Overall the government is then unable to raise enough money to fund its programs. Then, if the government planned development projects, they are guaranteed to fail because of these inefficiencies in the taxation system.
African governments consequently resort to borrowing, from all over, in the name of development programs. Bilateral and multilateral lenders have had a field day in Africa, offering loans at what initially looks to be very good terms but which in the long run turn out to be extortionate rates. African nations are heavily indebted to external and internal creditors because even when they borrow money with good intention, it in most cases ends up being used for other purposes or it is stolen or it funds programs that don’t have any immediate and direct benefit to the citizens. When the money is stolen the culprits mainly stash it into bank accounts offshore or invest abroad or even bring it back into the country under the guise of ‘foreign investment.’ In all these cases, the government is unable to track the money and tax it. Why?

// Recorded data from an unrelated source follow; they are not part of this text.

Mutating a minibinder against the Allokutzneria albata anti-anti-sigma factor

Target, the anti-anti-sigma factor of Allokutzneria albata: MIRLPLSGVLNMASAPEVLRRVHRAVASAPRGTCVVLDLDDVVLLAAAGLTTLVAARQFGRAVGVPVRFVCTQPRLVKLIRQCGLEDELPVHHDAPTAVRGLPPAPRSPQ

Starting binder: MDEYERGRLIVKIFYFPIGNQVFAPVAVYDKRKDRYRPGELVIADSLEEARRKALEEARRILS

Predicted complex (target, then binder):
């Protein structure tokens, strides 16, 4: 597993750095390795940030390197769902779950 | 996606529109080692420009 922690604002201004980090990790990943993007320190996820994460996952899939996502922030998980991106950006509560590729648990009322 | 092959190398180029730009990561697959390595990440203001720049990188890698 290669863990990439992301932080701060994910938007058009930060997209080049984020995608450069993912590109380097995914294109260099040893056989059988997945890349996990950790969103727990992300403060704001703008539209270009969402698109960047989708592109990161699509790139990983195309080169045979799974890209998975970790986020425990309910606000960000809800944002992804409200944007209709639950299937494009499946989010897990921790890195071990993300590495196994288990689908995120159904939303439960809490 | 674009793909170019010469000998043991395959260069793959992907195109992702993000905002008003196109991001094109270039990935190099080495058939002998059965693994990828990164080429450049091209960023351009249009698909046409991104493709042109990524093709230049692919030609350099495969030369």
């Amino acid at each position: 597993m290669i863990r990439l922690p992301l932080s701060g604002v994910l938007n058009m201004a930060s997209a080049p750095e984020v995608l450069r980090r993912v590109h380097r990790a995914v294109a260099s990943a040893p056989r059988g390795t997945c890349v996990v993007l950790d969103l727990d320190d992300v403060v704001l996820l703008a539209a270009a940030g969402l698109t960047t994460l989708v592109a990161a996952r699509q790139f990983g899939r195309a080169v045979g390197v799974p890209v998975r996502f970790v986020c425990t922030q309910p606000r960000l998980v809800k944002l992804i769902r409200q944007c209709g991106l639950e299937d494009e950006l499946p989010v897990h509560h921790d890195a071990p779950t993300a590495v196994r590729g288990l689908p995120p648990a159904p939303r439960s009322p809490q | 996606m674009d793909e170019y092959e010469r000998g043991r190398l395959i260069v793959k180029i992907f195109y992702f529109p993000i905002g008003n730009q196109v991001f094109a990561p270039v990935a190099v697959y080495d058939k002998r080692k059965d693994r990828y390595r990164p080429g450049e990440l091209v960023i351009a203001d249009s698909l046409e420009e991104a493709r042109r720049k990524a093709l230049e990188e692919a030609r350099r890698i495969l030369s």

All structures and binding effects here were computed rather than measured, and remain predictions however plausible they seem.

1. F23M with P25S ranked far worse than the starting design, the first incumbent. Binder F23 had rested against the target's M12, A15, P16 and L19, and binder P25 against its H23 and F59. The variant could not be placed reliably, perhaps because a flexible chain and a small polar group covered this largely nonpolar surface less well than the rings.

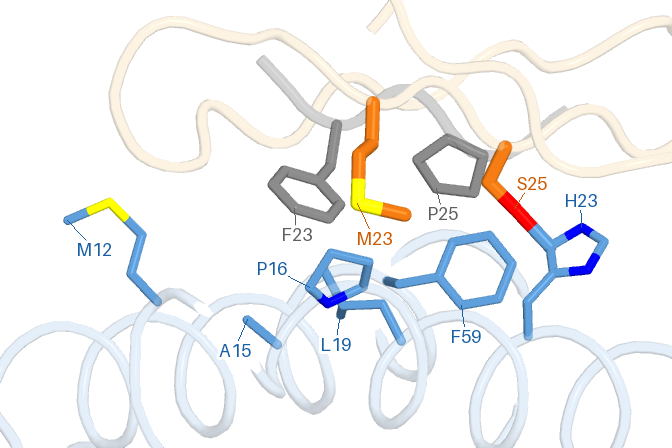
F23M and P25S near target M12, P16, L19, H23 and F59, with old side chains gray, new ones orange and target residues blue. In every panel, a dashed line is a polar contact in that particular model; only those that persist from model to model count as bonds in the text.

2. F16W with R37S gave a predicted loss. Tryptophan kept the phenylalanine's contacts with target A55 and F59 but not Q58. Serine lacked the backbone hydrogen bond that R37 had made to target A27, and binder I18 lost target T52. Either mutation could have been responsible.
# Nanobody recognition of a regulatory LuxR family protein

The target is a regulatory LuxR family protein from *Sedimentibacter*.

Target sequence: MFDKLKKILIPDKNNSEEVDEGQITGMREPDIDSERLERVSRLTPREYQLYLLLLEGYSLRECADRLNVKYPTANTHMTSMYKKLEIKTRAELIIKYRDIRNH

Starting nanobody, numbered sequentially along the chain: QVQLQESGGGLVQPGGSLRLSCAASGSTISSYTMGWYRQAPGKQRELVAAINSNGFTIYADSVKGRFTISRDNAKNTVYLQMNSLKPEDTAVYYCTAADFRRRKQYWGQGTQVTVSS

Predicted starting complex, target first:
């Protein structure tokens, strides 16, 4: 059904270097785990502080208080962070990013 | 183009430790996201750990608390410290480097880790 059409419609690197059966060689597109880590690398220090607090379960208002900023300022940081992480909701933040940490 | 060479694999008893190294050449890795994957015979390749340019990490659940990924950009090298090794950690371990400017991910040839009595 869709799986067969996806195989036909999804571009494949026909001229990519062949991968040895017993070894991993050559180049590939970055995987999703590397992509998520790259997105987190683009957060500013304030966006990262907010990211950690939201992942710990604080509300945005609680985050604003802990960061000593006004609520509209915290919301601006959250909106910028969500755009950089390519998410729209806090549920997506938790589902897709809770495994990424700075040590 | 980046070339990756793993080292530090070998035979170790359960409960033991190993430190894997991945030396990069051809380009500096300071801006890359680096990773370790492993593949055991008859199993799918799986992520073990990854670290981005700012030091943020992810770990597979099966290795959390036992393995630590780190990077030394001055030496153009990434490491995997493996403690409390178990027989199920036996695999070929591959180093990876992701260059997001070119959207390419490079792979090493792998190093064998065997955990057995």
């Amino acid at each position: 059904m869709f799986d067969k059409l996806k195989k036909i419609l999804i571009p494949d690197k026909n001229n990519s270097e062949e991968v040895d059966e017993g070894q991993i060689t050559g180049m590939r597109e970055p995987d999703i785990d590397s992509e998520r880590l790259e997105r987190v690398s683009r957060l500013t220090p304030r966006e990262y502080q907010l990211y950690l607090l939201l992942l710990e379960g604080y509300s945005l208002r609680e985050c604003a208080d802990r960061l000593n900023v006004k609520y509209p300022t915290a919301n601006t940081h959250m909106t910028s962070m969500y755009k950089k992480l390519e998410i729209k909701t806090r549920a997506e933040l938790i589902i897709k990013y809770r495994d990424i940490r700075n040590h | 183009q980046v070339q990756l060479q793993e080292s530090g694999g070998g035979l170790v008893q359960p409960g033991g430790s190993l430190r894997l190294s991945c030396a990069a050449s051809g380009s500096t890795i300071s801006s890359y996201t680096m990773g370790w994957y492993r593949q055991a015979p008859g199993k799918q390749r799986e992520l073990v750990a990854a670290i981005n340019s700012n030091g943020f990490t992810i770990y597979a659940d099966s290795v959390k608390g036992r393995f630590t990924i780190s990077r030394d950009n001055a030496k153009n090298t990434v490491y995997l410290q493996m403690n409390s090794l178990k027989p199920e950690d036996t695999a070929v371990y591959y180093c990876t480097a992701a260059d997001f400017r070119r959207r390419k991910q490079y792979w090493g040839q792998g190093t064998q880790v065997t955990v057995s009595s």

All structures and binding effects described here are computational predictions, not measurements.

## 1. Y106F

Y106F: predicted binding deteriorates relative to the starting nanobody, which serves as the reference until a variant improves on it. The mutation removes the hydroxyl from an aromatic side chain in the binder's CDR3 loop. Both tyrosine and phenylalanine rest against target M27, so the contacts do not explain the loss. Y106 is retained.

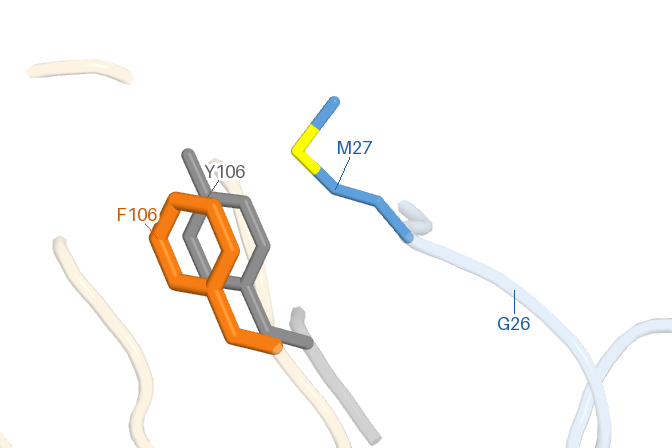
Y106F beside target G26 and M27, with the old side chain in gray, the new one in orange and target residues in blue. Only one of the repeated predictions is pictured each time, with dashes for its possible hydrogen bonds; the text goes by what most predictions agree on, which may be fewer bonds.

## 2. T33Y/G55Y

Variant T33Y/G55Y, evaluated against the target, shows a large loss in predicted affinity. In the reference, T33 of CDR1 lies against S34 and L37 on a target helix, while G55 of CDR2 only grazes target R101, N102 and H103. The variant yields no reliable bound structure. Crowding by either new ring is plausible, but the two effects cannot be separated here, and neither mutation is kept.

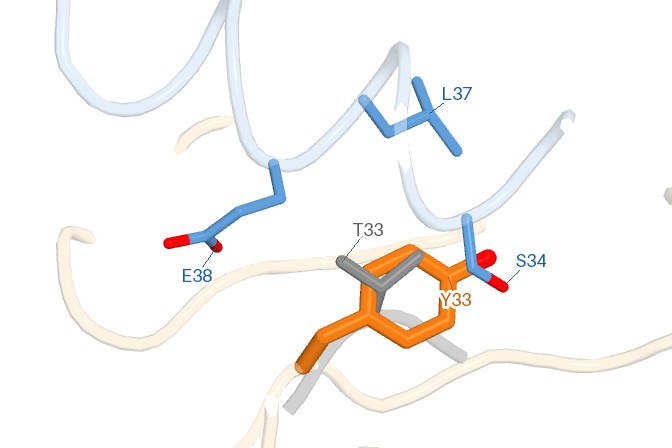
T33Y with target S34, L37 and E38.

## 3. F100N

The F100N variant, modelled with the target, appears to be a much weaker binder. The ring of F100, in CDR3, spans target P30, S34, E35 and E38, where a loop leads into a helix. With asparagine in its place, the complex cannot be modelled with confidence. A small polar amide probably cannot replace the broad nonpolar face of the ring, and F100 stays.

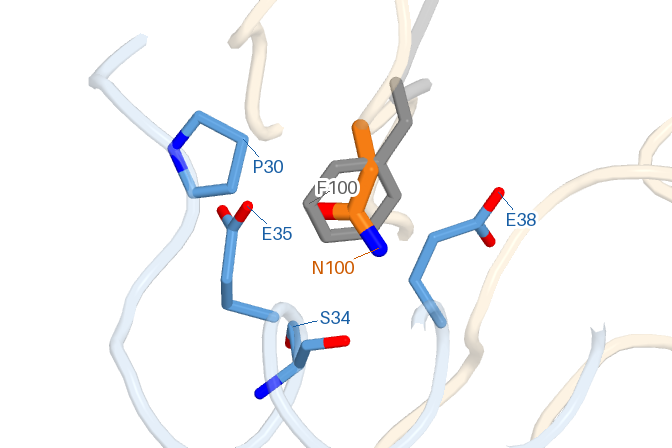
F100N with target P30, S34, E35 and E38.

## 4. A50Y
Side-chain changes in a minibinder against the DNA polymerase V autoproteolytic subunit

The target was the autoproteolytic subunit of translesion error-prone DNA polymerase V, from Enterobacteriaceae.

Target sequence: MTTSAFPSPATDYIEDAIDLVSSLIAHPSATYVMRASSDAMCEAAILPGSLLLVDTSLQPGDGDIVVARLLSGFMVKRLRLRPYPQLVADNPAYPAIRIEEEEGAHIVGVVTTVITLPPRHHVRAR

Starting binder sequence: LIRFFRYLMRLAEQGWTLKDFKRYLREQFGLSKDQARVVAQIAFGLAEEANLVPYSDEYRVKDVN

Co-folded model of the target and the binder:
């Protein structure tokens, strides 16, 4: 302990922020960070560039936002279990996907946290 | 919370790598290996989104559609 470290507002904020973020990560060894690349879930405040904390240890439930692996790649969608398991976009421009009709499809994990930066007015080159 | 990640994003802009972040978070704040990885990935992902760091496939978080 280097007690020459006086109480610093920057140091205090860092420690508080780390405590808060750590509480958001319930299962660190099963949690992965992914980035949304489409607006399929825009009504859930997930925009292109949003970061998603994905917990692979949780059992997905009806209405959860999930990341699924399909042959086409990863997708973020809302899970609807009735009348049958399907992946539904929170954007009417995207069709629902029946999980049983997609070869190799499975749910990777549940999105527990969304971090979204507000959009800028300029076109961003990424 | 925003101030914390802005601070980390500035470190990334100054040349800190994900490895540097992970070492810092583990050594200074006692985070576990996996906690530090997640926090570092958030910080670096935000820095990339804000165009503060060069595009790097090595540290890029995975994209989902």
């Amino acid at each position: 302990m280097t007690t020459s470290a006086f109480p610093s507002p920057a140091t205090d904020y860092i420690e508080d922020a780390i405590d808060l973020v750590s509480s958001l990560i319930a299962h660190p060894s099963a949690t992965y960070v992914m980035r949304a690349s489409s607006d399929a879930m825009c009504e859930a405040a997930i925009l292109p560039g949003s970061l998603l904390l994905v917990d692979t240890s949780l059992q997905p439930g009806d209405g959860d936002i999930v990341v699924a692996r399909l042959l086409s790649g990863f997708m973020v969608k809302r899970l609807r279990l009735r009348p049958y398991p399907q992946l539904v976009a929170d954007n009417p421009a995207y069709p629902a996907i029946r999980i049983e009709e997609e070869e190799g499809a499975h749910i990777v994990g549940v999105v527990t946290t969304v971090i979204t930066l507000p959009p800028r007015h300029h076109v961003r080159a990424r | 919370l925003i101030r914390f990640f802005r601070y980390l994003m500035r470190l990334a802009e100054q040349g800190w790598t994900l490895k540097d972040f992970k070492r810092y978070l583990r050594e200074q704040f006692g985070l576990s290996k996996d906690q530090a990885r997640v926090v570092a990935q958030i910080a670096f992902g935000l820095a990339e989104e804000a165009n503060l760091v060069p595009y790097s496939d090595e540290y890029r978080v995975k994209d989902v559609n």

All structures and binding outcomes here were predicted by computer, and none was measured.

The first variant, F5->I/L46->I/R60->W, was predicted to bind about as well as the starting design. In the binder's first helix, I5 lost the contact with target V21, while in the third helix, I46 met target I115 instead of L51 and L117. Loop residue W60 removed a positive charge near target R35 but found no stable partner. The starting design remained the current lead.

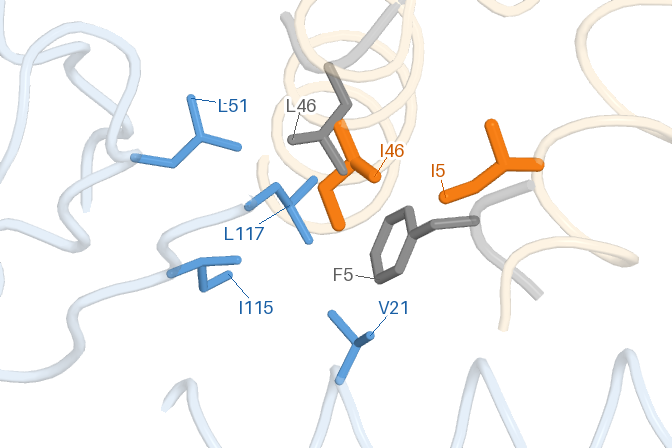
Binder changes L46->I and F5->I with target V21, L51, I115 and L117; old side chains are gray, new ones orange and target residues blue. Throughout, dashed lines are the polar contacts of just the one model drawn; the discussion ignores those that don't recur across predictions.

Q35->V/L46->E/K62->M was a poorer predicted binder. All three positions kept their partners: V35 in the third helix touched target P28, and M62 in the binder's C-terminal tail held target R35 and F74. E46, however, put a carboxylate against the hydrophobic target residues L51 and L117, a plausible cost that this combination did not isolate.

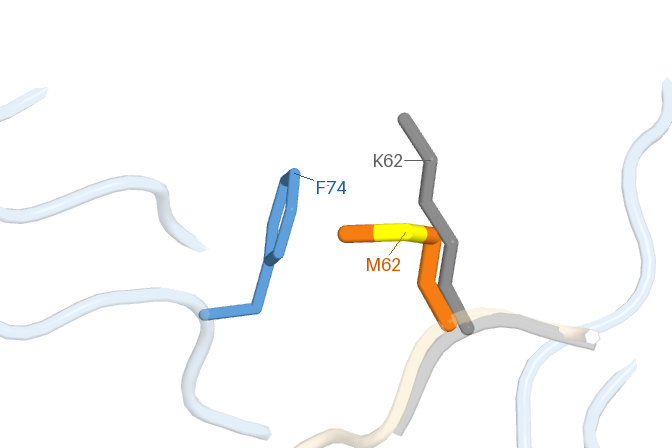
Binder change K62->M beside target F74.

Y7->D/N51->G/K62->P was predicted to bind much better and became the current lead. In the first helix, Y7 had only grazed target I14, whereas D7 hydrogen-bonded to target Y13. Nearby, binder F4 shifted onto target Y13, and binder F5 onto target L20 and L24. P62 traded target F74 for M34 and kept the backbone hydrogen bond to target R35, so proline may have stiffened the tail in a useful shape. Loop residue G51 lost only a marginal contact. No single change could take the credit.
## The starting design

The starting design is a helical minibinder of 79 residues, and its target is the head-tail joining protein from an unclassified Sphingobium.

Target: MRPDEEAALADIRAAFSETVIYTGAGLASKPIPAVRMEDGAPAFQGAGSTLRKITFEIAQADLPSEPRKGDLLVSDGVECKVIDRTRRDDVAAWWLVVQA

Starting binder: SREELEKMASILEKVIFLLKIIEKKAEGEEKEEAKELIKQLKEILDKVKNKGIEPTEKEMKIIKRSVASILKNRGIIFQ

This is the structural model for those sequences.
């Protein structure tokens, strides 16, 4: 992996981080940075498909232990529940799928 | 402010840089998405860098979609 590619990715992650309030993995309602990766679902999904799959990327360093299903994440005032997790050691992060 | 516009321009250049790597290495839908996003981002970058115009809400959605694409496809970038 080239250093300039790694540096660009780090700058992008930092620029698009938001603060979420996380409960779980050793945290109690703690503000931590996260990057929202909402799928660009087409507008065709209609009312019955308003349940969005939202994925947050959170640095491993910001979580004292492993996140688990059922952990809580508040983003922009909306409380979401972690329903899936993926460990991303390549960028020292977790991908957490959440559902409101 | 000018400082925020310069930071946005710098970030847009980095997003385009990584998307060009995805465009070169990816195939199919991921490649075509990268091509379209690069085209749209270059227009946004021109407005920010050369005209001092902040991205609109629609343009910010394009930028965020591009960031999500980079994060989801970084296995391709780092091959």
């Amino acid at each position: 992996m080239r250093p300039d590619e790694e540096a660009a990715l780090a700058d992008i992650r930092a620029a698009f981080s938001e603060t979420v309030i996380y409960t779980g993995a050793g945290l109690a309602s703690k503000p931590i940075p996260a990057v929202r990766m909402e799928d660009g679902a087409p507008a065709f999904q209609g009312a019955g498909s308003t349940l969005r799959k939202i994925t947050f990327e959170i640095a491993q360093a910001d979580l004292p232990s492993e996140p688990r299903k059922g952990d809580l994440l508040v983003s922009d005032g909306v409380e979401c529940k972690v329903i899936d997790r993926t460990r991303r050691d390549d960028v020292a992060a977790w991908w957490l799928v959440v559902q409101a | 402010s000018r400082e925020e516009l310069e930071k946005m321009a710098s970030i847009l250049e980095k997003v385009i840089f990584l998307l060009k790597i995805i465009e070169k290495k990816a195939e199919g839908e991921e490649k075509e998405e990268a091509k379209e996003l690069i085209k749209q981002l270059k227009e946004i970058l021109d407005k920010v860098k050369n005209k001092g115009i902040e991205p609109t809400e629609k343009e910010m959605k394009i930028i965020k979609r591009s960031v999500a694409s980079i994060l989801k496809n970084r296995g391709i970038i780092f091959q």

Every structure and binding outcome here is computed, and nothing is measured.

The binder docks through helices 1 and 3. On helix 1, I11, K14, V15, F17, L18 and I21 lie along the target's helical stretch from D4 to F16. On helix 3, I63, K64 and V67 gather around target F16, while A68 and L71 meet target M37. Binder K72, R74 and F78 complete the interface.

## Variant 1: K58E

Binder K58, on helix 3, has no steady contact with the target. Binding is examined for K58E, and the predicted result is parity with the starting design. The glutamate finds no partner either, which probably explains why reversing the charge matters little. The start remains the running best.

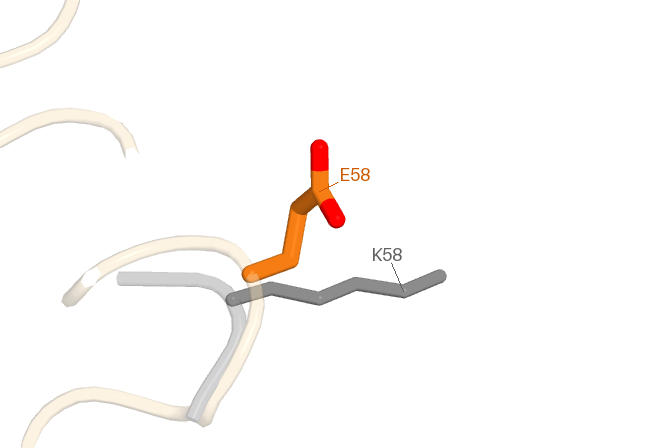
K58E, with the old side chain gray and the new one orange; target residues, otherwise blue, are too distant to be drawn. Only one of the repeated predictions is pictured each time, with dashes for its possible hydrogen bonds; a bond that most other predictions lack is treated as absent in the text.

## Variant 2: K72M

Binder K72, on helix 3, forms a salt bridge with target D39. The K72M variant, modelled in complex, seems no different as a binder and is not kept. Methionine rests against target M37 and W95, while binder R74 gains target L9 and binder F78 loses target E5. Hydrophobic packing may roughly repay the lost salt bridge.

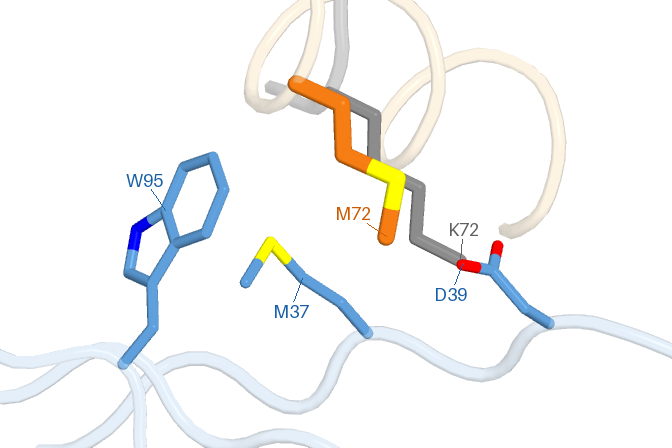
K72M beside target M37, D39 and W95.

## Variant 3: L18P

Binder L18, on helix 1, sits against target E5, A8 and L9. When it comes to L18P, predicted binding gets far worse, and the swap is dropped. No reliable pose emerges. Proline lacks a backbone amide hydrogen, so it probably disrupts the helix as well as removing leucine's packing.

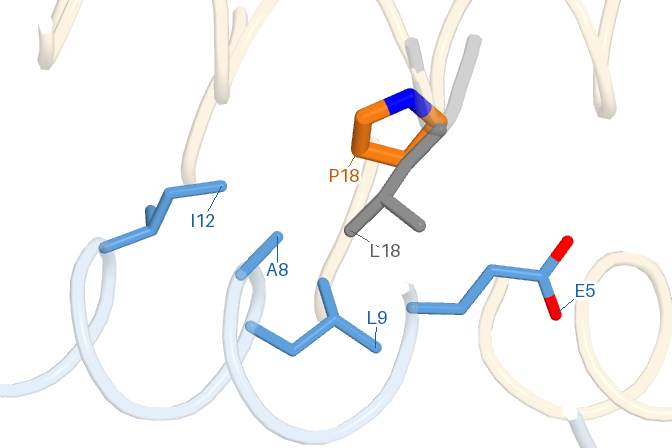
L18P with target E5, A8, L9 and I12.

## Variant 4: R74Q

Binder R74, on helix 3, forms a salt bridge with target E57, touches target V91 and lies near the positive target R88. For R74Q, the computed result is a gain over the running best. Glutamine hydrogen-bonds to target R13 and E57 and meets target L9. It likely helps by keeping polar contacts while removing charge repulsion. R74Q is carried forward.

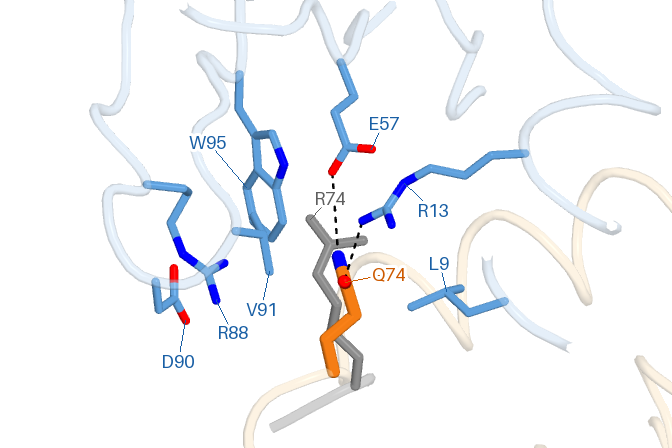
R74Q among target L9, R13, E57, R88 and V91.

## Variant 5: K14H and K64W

Because international financial practices have made it easier for money to cross borders where it can be converted into other forms of wealth including property, such as houses and farms, or into shares in foreign companies. The different tax regimes in the offshore tax havens also mean that it is probably more expensive to pursue tax on the stolen wealth. Taxing Africa highlights these tax challenges to African countries, with specific examples of how to go about addressing them. However, there is a foreboding sense in the book that until African governments reform the taxation system and limit the wastage in the collection of taxes, as well as use the collected taxes properly, Africans will continue to be taxed but suffer under-development.